How complicated could it really be—
How DNS Resolution Works
So, good news for me. The number of updates was misleading, thankfully. I was fully committed either way, but a cursory glance through them told me most didn’t matter or were implementation details I didn’t care about yet. So let’s actually get somewhere first, and then we’ll care about those.
Underlyingly, DNS is pretty simple. There are “zones”, which approximately correlate to subtrees in an internet-wide sort of file hierarchy (practically speaking, the little chunks separated by dots). In order to know what is inside a “zone”, you have to do a send a query to an authoritative source—the nameserver responsible for that zone1. It’ll give you a response, and based on what you get, you either are referred to the authoritative for a lower subtree or you have ana answer to your query (if there is one). All resolvers start out with knowledge of at least one authoritative to refer to (the spec seems to assume this is a root nameserver as managed by IANA, but obviously this isn’t usually strictly true).
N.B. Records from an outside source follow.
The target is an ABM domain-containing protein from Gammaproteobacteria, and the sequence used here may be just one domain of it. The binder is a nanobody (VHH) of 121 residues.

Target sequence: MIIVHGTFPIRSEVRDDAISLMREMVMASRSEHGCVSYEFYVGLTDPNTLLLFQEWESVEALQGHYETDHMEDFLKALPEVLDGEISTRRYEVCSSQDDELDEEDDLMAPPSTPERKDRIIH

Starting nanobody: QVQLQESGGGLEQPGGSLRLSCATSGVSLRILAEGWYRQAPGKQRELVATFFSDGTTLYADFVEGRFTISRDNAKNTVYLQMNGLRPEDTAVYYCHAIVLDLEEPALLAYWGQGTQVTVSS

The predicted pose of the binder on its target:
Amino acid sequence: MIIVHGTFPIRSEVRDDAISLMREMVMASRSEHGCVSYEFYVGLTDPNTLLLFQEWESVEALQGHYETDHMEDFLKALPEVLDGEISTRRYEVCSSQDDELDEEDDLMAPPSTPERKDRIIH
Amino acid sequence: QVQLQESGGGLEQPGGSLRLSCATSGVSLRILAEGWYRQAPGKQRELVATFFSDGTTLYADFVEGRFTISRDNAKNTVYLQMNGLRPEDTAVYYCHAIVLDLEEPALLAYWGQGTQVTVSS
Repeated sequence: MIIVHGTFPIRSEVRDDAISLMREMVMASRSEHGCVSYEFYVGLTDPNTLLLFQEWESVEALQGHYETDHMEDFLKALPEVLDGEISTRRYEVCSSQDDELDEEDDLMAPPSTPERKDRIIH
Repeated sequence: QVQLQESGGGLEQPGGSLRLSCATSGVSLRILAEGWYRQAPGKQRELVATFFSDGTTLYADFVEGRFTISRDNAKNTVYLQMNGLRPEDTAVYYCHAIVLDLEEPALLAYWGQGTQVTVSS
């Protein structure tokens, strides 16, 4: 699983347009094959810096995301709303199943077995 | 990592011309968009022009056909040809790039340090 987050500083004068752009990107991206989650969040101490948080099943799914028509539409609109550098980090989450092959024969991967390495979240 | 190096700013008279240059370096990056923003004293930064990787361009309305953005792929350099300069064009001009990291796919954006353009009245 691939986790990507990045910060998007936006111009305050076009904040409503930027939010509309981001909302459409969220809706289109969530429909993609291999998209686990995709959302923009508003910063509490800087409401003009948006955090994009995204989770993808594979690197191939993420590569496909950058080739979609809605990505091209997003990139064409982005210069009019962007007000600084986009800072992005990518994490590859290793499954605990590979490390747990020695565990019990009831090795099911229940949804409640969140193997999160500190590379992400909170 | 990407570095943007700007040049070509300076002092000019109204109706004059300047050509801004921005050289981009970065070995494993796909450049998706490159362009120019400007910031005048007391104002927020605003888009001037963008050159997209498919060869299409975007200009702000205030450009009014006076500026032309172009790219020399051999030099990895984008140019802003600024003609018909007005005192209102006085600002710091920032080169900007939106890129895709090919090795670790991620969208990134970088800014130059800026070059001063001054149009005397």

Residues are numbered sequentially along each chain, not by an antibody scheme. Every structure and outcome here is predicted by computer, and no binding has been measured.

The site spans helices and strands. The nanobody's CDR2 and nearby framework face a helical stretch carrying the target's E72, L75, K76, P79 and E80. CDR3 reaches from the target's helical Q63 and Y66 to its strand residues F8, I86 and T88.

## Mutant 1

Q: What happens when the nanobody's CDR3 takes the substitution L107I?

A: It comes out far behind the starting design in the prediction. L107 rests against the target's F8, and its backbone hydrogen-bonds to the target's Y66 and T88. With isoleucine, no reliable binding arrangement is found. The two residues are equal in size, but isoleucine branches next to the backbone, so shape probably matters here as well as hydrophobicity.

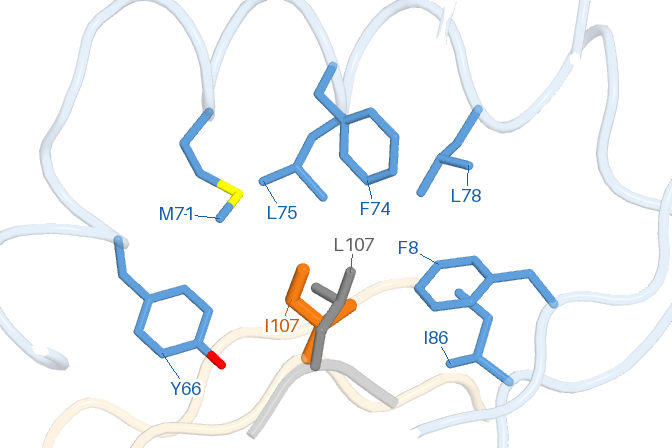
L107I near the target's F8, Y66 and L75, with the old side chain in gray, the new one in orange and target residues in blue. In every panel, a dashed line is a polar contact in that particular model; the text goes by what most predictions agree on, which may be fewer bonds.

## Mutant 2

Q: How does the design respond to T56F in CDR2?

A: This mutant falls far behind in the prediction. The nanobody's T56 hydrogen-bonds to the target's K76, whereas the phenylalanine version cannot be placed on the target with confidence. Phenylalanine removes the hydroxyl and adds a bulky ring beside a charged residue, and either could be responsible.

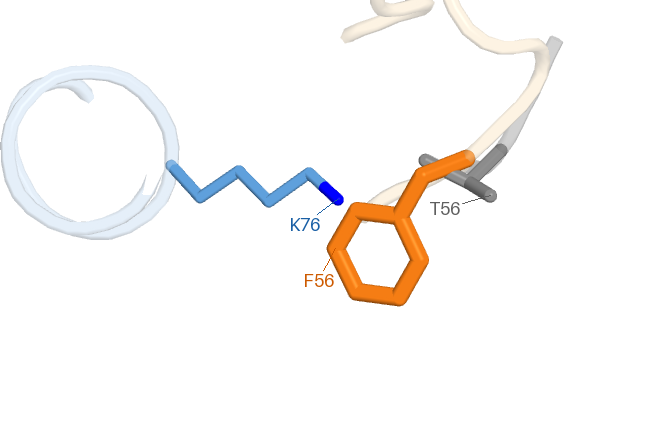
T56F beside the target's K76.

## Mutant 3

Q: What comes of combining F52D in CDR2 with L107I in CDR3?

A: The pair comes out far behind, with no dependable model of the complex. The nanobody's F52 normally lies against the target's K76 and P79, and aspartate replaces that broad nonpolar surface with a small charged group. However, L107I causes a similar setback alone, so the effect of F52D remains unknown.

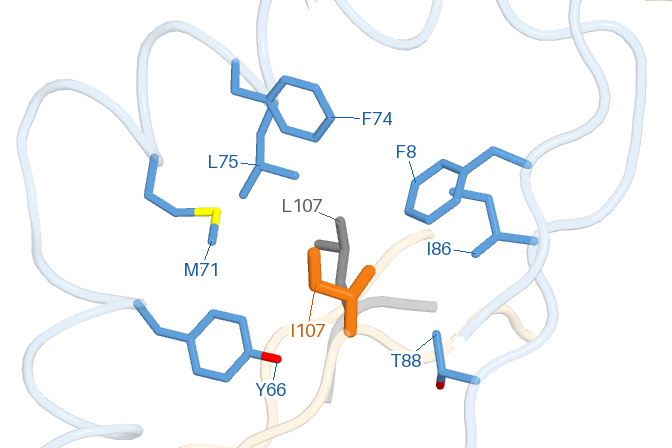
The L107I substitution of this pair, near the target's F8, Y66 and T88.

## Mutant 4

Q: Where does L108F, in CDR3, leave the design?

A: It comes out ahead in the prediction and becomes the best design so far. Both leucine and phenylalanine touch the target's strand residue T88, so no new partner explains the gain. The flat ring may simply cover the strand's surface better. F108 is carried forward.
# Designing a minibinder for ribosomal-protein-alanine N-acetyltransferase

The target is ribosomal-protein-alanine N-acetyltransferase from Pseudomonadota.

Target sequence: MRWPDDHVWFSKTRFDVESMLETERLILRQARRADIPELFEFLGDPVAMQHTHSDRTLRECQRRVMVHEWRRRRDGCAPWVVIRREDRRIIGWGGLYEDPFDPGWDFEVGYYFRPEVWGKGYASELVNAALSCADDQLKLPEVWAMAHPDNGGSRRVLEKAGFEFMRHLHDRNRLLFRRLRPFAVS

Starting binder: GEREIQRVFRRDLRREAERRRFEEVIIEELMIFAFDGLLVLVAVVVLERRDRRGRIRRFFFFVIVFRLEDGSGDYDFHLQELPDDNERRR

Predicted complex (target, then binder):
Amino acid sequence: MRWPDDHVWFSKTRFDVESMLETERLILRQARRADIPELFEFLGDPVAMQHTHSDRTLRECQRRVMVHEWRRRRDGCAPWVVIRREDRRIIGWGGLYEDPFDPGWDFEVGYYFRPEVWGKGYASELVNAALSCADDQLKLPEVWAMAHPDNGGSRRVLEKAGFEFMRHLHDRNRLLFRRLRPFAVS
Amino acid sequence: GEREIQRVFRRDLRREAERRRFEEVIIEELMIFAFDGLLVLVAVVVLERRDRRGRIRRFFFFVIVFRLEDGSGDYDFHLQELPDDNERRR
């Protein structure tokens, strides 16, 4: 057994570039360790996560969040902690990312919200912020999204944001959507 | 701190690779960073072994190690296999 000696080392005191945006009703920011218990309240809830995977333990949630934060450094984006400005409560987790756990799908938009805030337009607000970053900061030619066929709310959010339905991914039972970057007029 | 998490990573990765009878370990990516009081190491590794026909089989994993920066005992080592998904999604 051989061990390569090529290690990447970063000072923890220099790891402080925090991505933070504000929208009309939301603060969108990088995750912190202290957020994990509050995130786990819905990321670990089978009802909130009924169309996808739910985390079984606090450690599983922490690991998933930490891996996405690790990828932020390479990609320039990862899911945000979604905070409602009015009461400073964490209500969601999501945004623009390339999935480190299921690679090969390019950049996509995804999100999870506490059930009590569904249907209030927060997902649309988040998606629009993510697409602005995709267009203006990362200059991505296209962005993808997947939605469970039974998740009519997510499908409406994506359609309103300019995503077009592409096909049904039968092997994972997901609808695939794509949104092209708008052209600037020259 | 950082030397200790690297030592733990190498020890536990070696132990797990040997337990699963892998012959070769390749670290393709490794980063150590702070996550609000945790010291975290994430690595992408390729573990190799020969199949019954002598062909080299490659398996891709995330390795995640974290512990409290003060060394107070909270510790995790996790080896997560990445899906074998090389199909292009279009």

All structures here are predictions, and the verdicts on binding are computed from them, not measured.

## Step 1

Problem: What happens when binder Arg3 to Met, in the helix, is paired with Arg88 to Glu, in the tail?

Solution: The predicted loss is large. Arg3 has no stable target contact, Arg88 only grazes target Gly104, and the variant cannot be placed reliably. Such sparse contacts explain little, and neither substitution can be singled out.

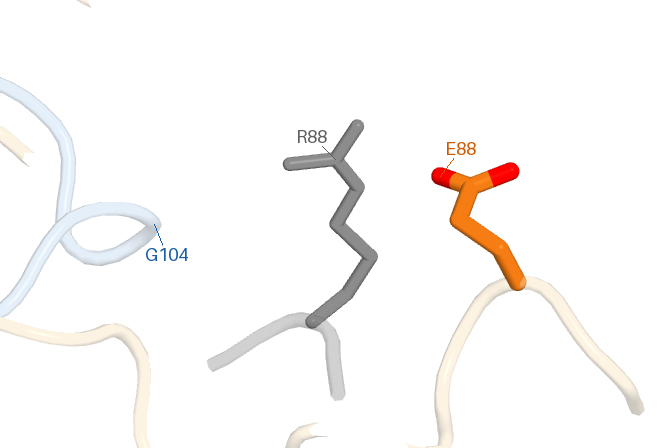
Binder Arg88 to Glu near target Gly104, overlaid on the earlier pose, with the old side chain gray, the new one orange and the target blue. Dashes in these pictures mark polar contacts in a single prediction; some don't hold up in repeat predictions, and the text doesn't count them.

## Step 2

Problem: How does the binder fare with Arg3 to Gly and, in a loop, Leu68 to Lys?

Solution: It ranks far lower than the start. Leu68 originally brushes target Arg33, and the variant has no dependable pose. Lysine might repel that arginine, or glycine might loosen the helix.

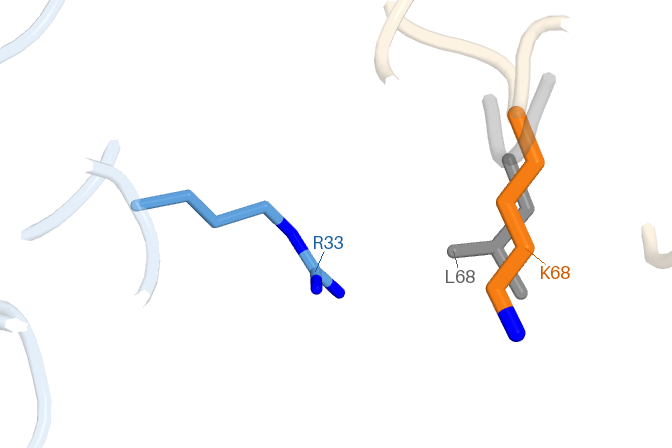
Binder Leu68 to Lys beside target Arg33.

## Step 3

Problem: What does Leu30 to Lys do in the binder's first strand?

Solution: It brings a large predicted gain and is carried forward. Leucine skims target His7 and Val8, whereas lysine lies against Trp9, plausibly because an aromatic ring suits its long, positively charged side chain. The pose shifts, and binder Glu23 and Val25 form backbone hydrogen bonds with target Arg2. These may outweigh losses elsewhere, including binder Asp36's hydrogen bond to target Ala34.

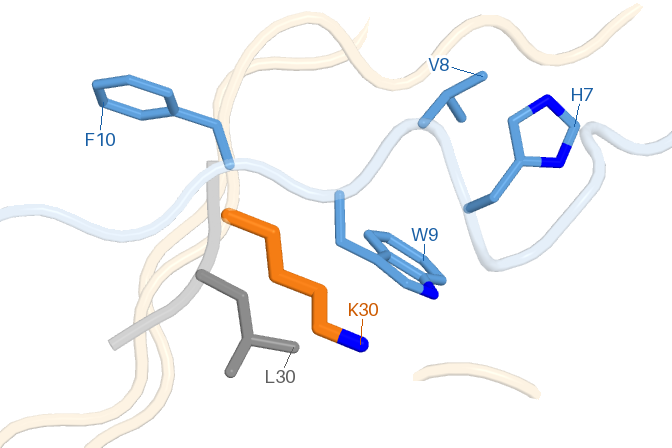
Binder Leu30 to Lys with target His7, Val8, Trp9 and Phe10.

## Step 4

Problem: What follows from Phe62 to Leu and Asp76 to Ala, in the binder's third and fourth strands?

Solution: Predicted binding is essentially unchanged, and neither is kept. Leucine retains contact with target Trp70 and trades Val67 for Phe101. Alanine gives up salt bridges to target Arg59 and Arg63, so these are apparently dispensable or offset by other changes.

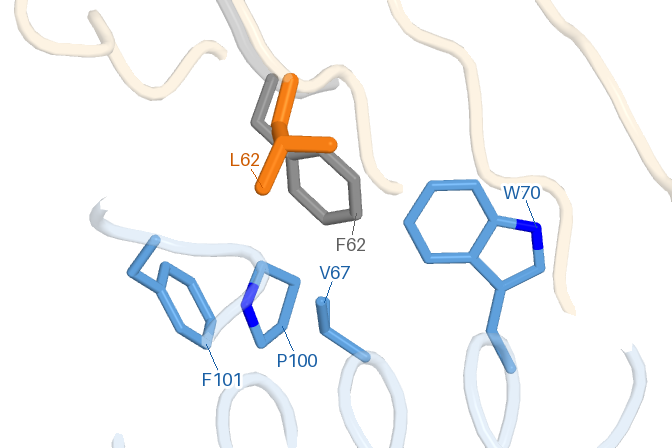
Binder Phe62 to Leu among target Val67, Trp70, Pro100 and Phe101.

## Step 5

Instead of directly querying from top to bottom down the tree hierarchy, a client can (and pretty much always does) query a recursive nameserver. These follow down the tree, and then cache results for durations specified in the responses to be able to respond to future queries without doing the whole process again.2
Interestingly, though the spec distinguishes between resolvers and recursive nameservers, resolvers running as a daemon on the host system can act similarly to a recursive nameserver, caching included—this is referred to in one place as a “DNS stub”. For an example, see systemd-resolved. All things considered, I would like to try to build something along these lines I can run locally, but also something I could deploy to my personal server, so I’m opting to build a library and then a resolver application dependent on it.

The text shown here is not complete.